Task goal: Run through the data and copy out every line that mentions the word "does".

Data for this exercise:
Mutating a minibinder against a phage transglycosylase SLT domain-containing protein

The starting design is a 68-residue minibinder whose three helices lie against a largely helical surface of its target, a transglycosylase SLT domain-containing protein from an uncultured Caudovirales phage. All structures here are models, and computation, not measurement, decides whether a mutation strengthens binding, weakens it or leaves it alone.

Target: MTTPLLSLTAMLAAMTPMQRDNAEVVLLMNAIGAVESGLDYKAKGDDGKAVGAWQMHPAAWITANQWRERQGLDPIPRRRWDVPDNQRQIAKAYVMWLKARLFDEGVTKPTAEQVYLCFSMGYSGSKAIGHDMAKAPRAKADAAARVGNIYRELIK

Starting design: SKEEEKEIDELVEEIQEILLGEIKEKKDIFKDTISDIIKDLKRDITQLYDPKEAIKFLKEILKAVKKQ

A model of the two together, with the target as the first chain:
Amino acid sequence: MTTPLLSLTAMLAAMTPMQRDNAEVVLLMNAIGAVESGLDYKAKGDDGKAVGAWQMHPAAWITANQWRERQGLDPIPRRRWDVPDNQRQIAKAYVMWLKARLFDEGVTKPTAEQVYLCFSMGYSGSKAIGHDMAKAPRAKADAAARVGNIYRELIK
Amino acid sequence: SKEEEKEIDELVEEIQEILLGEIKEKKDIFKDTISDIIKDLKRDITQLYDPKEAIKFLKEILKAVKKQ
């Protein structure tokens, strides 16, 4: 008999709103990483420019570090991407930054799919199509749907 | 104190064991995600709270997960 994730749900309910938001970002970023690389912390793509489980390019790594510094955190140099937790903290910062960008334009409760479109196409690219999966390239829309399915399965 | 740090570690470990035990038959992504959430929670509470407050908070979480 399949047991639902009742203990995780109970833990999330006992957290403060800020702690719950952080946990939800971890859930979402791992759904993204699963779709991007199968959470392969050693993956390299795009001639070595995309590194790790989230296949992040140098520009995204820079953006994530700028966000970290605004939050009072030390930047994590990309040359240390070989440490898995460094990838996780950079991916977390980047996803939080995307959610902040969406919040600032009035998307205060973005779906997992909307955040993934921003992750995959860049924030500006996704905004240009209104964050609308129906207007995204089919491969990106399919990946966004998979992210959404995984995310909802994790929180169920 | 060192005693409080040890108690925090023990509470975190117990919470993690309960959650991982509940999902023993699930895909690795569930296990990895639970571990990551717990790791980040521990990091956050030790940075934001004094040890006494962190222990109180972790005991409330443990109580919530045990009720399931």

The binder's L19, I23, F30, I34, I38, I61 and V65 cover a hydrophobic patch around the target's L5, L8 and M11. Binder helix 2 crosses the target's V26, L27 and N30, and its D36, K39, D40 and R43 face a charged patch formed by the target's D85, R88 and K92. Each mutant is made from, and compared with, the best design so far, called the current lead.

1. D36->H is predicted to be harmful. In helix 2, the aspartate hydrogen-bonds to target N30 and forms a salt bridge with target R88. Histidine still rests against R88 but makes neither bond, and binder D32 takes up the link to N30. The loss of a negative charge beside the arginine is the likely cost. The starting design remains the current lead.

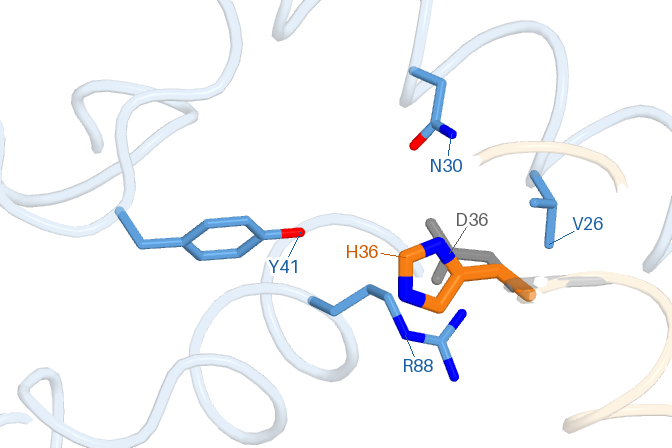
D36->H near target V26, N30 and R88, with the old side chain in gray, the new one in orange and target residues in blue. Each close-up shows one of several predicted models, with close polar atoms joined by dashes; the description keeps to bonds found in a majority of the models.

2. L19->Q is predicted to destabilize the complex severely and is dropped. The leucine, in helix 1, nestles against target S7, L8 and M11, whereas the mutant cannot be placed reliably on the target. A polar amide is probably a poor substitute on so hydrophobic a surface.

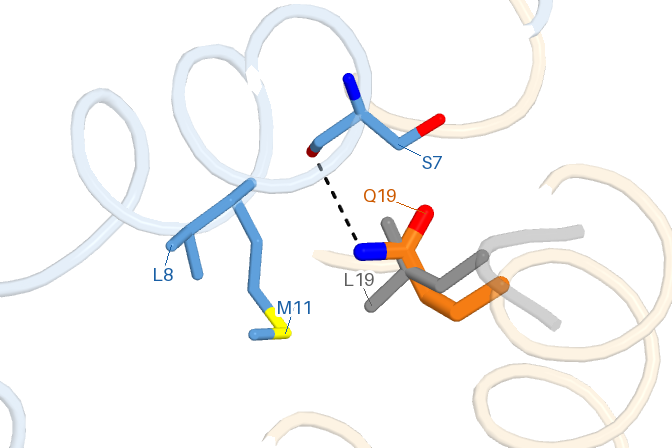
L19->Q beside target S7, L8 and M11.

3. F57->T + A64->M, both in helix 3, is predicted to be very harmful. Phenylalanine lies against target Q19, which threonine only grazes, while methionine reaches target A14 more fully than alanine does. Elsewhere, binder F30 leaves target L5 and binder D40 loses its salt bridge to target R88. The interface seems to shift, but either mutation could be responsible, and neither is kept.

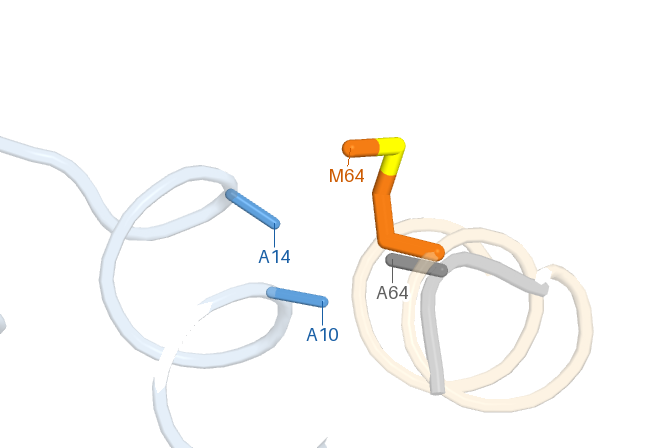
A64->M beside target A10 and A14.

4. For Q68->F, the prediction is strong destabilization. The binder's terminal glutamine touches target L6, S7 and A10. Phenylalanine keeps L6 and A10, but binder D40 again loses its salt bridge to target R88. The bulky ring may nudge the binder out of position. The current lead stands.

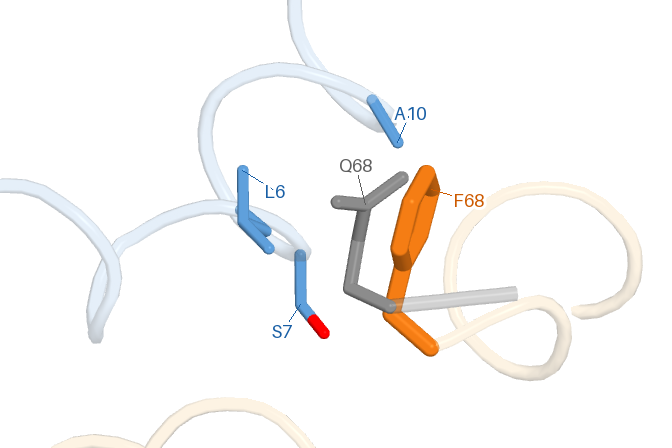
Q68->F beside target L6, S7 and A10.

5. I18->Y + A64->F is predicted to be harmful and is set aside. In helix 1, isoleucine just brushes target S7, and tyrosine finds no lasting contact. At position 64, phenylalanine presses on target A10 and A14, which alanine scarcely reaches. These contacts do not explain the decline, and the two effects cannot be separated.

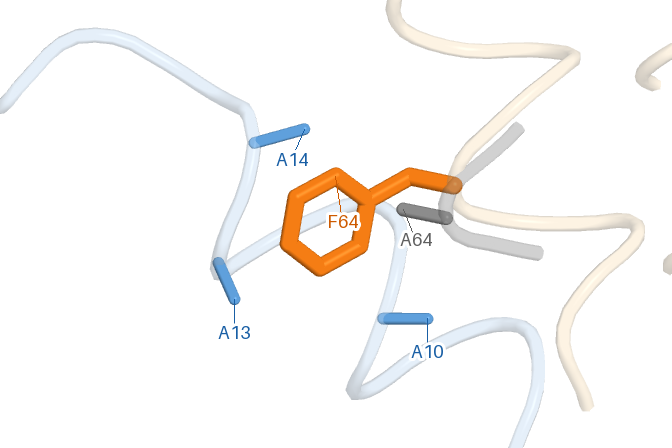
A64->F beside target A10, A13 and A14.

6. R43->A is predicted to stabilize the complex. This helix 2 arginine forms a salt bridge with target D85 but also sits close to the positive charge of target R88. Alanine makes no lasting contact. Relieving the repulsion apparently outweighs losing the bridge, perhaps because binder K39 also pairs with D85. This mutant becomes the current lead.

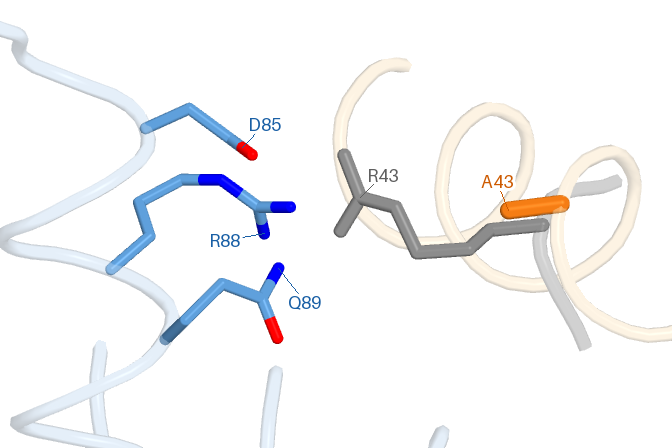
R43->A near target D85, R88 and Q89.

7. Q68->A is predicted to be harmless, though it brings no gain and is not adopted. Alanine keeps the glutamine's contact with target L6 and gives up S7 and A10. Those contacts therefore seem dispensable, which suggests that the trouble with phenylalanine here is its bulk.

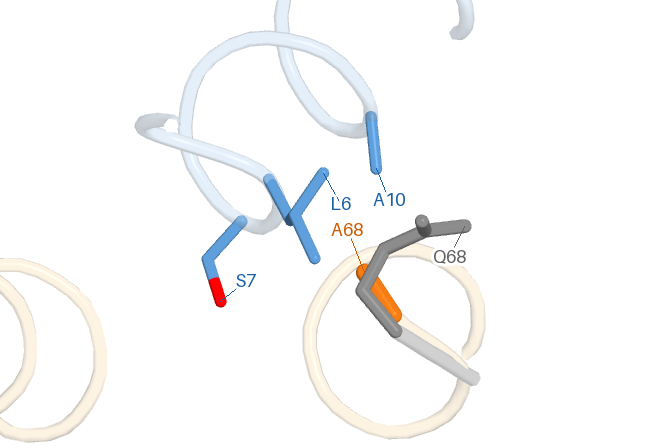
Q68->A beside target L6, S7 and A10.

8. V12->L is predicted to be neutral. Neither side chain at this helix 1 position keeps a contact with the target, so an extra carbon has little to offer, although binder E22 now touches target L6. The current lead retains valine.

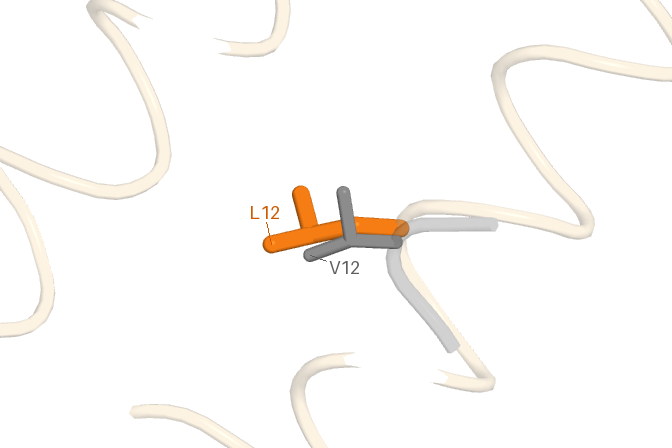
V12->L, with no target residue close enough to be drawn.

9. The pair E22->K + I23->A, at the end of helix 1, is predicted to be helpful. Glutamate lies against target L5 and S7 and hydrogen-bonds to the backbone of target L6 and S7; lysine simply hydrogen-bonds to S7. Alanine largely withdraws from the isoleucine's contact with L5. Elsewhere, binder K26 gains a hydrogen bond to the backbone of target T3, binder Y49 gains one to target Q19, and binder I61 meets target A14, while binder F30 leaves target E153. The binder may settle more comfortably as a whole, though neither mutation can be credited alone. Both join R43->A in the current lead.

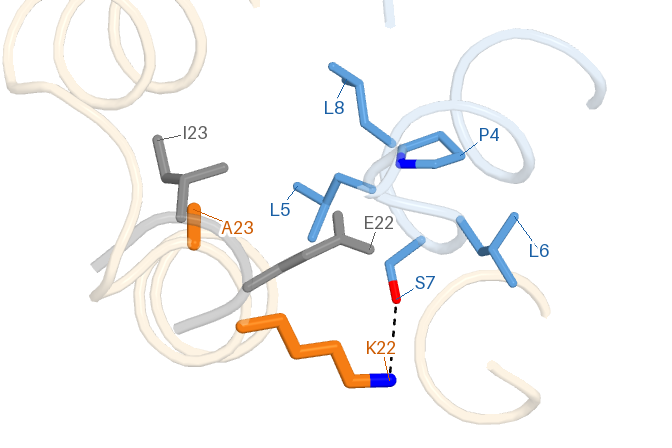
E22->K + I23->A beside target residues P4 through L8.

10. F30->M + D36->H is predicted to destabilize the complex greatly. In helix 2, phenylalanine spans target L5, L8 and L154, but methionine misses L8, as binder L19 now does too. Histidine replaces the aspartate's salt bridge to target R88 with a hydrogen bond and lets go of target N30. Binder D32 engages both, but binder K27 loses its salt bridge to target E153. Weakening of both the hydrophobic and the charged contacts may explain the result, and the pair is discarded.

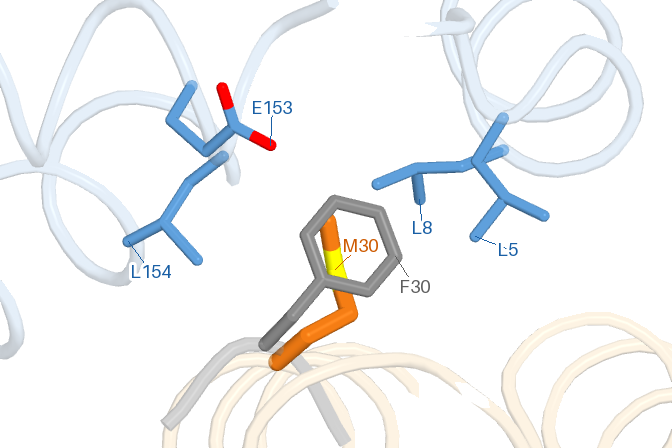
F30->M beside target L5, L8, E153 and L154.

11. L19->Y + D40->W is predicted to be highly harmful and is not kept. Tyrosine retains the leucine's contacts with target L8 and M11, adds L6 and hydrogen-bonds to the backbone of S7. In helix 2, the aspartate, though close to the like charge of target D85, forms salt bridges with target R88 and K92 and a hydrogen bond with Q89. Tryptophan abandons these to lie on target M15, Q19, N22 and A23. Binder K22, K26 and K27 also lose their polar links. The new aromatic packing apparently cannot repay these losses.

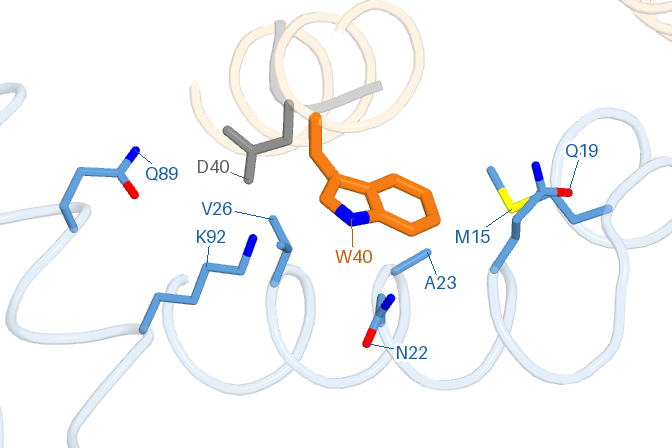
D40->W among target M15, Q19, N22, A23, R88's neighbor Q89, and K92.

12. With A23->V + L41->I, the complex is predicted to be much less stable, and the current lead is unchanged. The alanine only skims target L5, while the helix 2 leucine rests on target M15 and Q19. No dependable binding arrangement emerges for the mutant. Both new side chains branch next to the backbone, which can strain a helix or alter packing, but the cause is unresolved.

Answer box:
3. F57->T + A64->M, both in helix 3, is predicted to be very harmful. Phenylalanine lies against target Q19, which threonine only grazes, while methionine reaches target A14 more fully than alanine does. Elsewhere, binder F30 leaves target L5 and binder D40 loses its salt bridge to target R88. The interface seems to shift, but either mutation could be responsible, and neither is kept.
10. F30->M + D36->H is predicted to destabilize the complex greatly. In helix 2, phenylalanine spans target L5, L8 and L154, but methionine misses L8, as binder L19 now does too. Histidine replaces the aspartate's salt bridge to target R88 with a hydrogen bond and lets go of target N30. Binder D32 engages both, but binder K27 loses its salt bridge to target E153. Weakening of both the hydrophobic and the charged contacts may explain the result, and the pair is discarded.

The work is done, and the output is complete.